Christian Menchen frowned. “I’ve never liked any of this. From the moment we set Sansborough up in Santa Barbara, I’ve been troubled. In a way, we stole her life.”
“Or saved it,” Themis disagreed. “We gave her a prestigious appointment and an entirely new career she appears to have taken to and enjoys. Whoever has the files might have murdered her if she hadn’t been buried in that university.”
“But it wasn’t her life. Her choice.”
“We all have limited options.”
Menchen added soberly, “Look at all the murders since. It’s what happens when one plays God. It’s a slippery slope…paved with good intentions, as they say.”
“There was nothing else we could do,” Hornish argued. “The files are dangerous. We’ve seen their power. They must be held responsibly. That’s why we should have the files.”
“That sounds downright Machiavellian,” Gilmartin decided. “Perhaps no one should have the files. Simply destroy them.”
“In any event, we need to find them before we can destroy them or keep them or bury them in some dark hole,” Brookshire said irritably. “We’ll decide once we have them. As for Sansborough, it’s too late to change her past. Our charge now is to get the situation under control again.”
“How do you propose to do that?” Gilmartin demanded. “We don’t know where any of them are, for God’s sakes. How good is this new man of yours anyway, Tony? This César Duchesne?”
“He was Peter d’Crispi’s choice to take over the job on Peter’s retirement. Duchesne’s list of professional accomplishments is impressive. When poor Peter was injured in that boating accident in the Pyrenees, we needed someone right away.
Gilmartin shook his head. “Just because we trusted d’Crispi doesn’t mean Duchesne is on the same level.”
As the debate continued, Sir Anthony lighted a second cigar. The smoke spiraled upward, but after a time the robust taste turned bitter i
n his mouth. He laid the cigar in the ashtray and waited impatiently. When at last they reached the point at which they began—regret for the way events had turned on them, but seeing no other way they could have been handled—he broke in. “So we’re in agreement we must continue our search for the files along the same lines?”
He watched each one. Which one would be lukewarm, damn Sansborough’s efforts with faint praise?
Inglethorpe exploded. “Dammit, we already made the decision! Why waste more time discussing it? The only question is, What do we do when we get them?”
“The files are too dangerous for anyone else to have,” Hornish repeated.
“Granted,” Sir Anthony agreed, and dropped his bombshell. “But I think, gentlemen, we must face a danger greater than the files or our blackmailer. That of danger to the Coil itself.”
There was complete silence, but Sir Anthony knew that in the back of their minds they had been thinking the same thing. That with Sansborough and Simon Childs completely out of their control and supervision, and Walker and Flores probably in the blackmailer’s hands, the future of the Coil itself was in jeopardy, with all that meant for them and their plans for the world’s future. For all but one, who did not care.

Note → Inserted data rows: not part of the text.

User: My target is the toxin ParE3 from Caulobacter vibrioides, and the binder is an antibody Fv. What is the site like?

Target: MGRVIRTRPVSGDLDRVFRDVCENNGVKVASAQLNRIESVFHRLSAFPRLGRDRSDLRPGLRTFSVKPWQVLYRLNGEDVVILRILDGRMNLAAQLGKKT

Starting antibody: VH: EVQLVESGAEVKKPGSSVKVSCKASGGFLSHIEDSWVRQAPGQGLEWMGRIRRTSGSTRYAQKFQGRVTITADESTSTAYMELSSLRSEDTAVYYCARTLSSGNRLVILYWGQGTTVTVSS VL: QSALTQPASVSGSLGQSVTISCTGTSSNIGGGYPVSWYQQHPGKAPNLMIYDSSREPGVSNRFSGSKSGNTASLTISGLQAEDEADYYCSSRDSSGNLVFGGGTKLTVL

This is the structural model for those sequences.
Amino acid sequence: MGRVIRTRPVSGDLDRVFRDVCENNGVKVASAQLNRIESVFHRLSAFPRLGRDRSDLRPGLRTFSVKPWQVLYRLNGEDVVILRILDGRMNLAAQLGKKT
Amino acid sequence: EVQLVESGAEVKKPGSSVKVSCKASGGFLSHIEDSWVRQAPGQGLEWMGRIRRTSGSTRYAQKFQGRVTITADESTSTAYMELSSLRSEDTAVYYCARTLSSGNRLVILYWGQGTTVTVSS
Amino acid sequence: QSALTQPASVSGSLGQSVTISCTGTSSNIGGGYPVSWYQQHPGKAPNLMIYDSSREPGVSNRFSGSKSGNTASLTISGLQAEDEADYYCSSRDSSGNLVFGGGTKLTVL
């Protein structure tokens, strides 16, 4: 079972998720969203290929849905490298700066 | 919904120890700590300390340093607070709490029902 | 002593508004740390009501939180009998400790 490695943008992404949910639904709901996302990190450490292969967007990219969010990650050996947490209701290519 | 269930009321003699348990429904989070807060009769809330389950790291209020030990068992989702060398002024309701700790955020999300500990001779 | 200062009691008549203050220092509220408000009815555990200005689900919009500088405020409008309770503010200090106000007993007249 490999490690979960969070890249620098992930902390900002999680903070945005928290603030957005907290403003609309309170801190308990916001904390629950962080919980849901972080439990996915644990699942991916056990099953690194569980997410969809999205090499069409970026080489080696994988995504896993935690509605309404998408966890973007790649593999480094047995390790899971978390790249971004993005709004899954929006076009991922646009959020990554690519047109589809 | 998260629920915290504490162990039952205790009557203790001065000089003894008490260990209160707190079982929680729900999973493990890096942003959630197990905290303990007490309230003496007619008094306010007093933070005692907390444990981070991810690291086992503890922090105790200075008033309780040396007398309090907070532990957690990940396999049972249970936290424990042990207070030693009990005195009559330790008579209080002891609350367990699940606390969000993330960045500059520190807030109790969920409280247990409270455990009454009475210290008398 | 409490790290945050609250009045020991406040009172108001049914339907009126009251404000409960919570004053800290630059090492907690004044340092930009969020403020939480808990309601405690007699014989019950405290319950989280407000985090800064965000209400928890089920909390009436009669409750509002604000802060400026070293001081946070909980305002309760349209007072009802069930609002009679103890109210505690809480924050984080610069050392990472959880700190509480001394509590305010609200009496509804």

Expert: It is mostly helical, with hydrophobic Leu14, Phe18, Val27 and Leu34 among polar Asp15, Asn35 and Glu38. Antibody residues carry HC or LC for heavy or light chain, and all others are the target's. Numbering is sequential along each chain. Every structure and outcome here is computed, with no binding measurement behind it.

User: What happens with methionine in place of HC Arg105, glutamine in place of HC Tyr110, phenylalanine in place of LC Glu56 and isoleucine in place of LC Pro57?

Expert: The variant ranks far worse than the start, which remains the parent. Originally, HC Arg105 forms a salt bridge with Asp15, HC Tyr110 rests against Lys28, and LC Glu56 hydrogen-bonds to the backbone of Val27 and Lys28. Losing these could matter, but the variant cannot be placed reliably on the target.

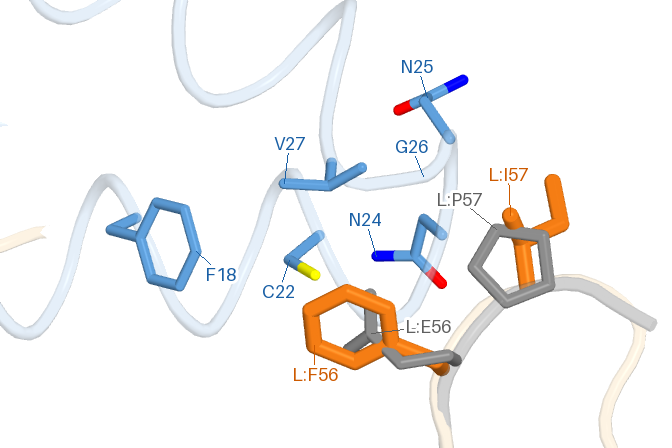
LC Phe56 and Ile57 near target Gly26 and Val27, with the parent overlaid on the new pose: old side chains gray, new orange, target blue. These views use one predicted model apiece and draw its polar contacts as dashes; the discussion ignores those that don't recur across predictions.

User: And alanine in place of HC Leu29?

The Coil had not been founded to cause destruction. Far from it. In fact, one of its first members—Sir Anthony’s own father—had been deeply involved in Nikita Khrushchev’s rebuilding of central Moscow. When the Cuban missile crisis erupted in 1962, he insinuated himself into advising Khrushchev, eventually masterminding the letter that offered Washington a compromise and led to the Soviets’ withdrawal, averting nuclear war.
The previous year, an American member of the Coil made another significant contribution by shepherding the Peace Corps to life. In the late 1970s, the three European members delivered a major strike for democracy in fascist Spain by convincing and bribing Madrid legislators to legalize political parties.